Так возник Совнарком.
Тут же стали выбирать председателя, Ленин выдвинул Троцкого. Зря, конечно, благодарность вещь непостоянная, после всех своих конспираций еще не отошел, только клоунскую повязку снял, а паричок сохранил на месте. Догадался я про паричок. Троцкому палец дай, он руку откусит. Ну и что, что ты лидер большевиков. Да он завтра со всем Cовнаркомом к эсерам переметнется, или еще к каким! Этого вождя революции пропускать вперед нельзя, у него своя идеология. Я выкрикнул Ленина. Троцкий, злобно поглядывая, заявил самоотвод в связи со своей национальностью. Ну, мы втроем понимаем, что он имел ввиду. Злобный, гадюка. И, не смотря на все уговоры (ох, как приятно Троцкому... и мне), по его предложению выбрали Ленина. Восторги еще не стихли, продолжили делить портфели.
Рыкова? На внутренние дела? Кто бы мог подумать.
Луначарского на просвещение. А куда еще?
Крыленку, Дыбенку и Антонова-Овсеенку - на войну. Были такие, слыхал.
А Троцкого сунули на иностранные дела - старая эмигрантская привычка, поближе к кормушке. Вариант - на внешнюю торговлю, он бы съел. Но народ такого комиссариата не придумал, а я не стал издеваться.

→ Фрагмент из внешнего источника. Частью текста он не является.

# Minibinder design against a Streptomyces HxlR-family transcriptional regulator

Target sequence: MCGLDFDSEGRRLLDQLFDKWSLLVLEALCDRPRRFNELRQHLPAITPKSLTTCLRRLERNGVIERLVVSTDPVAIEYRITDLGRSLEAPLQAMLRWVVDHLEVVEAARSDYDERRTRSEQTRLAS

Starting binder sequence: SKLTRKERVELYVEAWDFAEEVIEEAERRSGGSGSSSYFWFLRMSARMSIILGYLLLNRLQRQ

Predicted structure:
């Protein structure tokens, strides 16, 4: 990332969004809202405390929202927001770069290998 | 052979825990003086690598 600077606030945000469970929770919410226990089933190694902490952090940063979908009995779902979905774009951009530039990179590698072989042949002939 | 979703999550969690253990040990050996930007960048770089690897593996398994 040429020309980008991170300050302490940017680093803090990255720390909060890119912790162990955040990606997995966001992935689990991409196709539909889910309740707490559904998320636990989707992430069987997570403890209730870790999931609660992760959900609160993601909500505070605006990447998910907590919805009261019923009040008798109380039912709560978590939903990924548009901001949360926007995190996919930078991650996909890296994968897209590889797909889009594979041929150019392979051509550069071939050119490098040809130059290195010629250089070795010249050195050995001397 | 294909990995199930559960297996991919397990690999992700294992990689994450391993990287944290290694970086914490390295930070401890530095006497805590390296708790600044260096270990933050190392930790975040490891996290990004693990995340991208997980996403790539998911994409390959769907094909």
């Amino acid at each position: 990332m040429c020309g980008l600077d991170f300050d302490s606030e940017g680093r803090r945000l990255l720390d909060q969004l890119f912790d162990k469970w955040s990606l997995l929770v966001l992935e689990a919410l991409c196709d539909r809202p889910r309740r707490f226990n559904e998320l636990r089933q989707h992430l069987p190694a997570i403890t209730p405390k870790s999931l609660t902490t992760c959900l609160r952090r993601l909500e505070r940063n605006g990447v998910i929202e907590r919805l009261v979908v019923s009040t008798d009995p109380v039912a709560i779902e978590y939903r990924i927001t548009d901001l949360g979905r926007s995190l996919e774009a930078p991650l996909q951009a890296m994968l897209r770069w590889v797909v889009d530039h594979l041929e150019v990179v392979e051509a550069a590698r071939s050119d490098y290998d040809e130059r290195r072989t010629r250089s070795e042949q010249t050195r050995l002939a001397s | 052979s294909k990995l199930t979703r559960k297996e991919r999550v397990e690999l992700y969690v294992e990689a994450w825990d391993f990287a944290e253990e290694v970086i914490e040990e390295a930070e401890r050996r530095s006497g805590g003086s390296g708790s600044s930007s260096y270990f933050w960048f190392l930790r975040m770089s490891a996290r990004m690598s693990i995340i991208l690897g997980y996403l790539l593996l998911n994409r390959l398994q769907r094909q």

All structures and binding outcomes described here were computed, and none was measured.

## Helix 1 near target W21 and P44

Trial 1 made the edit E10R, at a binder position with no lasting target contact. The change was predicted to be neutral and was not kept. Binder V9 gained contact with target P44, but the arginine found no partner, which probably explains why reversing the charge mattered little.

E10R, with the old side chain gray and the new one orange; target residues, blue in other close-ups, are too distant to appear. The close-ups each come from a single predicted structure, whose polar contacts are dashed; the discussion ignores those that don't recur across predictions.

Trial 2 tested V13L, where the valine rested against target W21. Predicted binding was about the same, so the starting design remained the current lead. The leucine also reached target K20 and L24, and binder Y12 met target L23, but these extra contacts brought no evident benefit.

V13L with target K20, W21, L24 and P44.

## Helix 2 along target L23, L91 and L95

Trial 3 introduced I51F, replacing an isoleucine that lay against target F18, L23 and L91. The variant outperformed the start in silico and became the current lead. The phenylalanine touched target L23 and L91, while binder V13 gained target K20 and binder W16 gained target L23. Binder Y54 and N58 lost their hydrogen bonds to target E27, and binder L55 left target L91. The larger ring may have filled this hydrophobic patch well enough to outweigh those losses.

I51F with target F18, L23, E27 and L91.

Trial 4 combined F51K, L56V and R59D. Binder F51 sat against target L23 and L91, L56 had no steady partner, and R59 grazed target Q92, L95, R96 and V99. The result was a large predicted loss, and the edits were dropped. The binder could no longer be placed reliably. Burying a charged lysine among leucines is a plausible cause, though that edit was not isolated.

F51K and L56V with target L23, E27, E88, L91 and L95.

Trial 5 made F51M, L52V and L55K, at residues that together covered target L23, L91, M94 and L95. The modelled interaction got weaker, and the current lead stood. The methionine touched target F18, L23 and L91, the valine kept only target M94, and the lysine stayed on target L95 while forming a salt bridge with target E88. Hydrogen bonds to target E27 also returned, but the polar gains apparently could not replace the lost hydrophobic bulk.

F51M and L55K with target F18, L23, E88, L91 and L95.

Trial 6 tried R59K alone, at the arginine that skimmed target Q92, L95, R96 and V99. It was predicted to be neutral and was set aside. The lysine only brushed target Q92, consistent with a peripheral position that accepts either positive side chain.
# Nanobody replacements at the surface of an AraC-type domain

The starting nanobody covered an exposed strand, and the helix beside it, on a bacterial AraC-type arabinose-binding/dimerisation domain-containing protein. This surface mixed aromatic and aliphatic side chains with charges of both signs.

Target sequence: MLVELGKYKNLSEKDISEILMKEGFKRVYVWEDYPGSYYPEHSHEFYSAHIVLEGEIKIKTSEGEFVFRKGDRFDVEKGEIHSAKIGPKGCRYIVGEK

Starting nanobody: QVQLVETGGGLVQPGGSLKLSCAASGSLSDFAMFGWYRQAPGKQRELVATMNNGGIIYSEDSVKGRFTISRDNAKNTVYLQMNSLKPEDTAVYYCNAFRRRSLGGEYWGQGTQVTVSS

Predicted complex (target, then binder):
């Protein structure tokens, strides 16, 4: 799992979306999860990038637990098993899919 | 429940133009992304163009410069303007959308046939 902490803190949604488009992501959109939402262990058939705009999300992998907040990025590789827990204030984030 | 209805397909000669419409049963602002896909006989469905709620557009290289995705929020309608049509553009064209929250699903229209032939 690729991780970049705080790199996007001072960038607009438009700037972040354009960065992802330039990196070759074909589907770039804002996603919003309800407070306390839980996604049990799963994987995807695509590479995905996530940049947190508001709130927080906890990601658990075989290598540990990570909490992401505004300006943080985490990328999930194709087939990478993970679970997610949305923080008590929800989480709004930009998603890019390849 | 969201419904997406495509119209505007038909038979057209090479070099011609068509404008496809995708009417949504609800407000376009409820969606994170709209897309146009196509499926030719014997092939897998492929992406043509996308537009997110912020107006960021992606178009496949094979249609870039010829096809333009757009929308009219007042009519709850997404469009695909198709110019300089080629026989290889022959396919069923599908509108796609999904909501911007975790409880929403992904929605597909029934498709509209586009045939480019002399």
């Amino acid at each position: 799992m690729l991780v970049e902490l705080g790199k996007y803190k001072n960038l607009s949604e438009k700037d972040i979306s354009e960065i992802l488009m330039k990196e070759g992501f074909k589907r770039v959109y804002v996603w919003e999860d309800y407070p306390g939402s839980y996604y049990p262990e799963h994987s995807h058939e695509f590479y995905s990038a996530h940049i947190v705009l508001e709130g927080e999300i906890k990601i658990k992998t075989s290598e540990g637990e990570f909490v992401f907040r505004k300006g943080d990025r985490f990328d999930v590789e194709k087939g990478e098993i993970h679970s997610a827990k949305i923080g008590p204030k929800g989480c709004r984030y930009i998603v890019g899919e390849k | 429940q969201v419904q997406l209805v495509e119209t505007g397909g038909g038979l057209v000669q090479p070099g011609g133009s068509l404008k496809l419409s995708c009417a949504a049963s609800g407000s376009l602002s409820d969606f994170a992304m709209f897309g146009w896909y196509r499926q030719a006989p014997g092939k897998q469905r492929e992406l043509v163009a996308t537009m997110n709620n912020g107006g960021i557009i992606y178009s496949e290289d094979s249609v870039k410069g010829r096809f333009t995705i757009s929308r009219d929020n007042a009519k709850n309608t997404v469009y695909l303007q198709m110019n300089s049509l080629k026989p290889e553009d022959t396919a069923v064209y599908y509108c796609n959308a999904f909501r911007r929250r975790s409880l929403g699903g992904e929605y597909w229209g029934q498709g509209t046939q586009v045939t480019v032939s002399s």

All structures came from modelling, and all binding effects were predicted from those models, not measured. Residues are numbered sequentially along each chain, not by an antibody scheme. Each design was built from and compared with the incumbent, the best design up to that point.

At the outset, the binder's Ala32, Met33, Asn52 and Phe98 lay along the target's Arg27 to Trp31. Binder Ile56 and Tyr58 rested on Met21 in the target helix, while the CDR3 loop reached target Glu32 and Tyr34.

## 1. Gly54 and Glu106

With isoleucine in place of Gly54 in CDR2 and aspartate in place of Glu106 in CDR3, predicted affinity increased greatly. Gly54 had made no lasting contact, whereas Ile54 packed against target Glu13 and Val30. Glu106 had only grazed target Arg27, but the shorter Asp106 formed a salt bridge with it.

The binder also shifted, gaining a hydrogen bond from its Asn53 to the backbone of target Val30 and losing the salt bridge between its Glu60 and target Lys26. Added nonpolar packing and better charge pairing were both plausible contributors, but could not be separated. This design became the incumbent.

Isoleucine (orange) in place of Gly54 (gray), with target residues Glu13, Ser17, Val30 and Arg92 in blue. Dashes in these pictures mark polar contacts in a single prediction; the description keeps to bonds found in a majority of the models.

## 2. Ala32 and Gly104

На финансы сел Скворцов-Степанов. Его же именем дурку назвали?
Еще в комнате оказались министры Милютин, Шляпников, Ногин, Оппоков, Теодорович, Авилов, таких даже не слыхал. И Сталин - народный комиссар по делам национальностей, Ленин не подвел. Остальным присутствующим портфелей не хватило, Зиновьев и Каменев не вякали.
А Бубнов и Дзержинский, в конце концов отправившиеся на места - курировать порученный им захват? Погулять вышли. И Подвойский до сих пор за временными где-то наблюдает. Урицкого и Свердлова тоже в комнате не было.
Вот и заканчиваются мои первые сутки в новой стране. Вчера в это время я смотрел на закат, думал о боге, о жизни, о своей судьбе... Сейчас часа четыре ночи, я сижу за столом и пытаюсь что-то изобразить, типа манифеста к гражданам России. Ленин поручил, прежде чем завалиться спать на газетах. Завтра тяжелый день, шеф должен отдохнуть. Счастливых назначенцев повыгоняли - работать, свободу нам добывать, а мы, закрывшись вдвоем, по быстрому раскидали обязанности. Я, как министр национальностей и вообще - народный! - должен набросать обращение к этому народу по поводу свержения Временного правительства, так, чтобы до любой национальности дошло, а Ильич взял на себя подготовку к съезду. К шести должны взять Зимний, велено будить.
Ничего у меня не получается, тупой я кавказец. Шуточки всякие. Временное правительство низложено, власть перешла к Совнаркому! Вот теперь вам всем Трындец!!!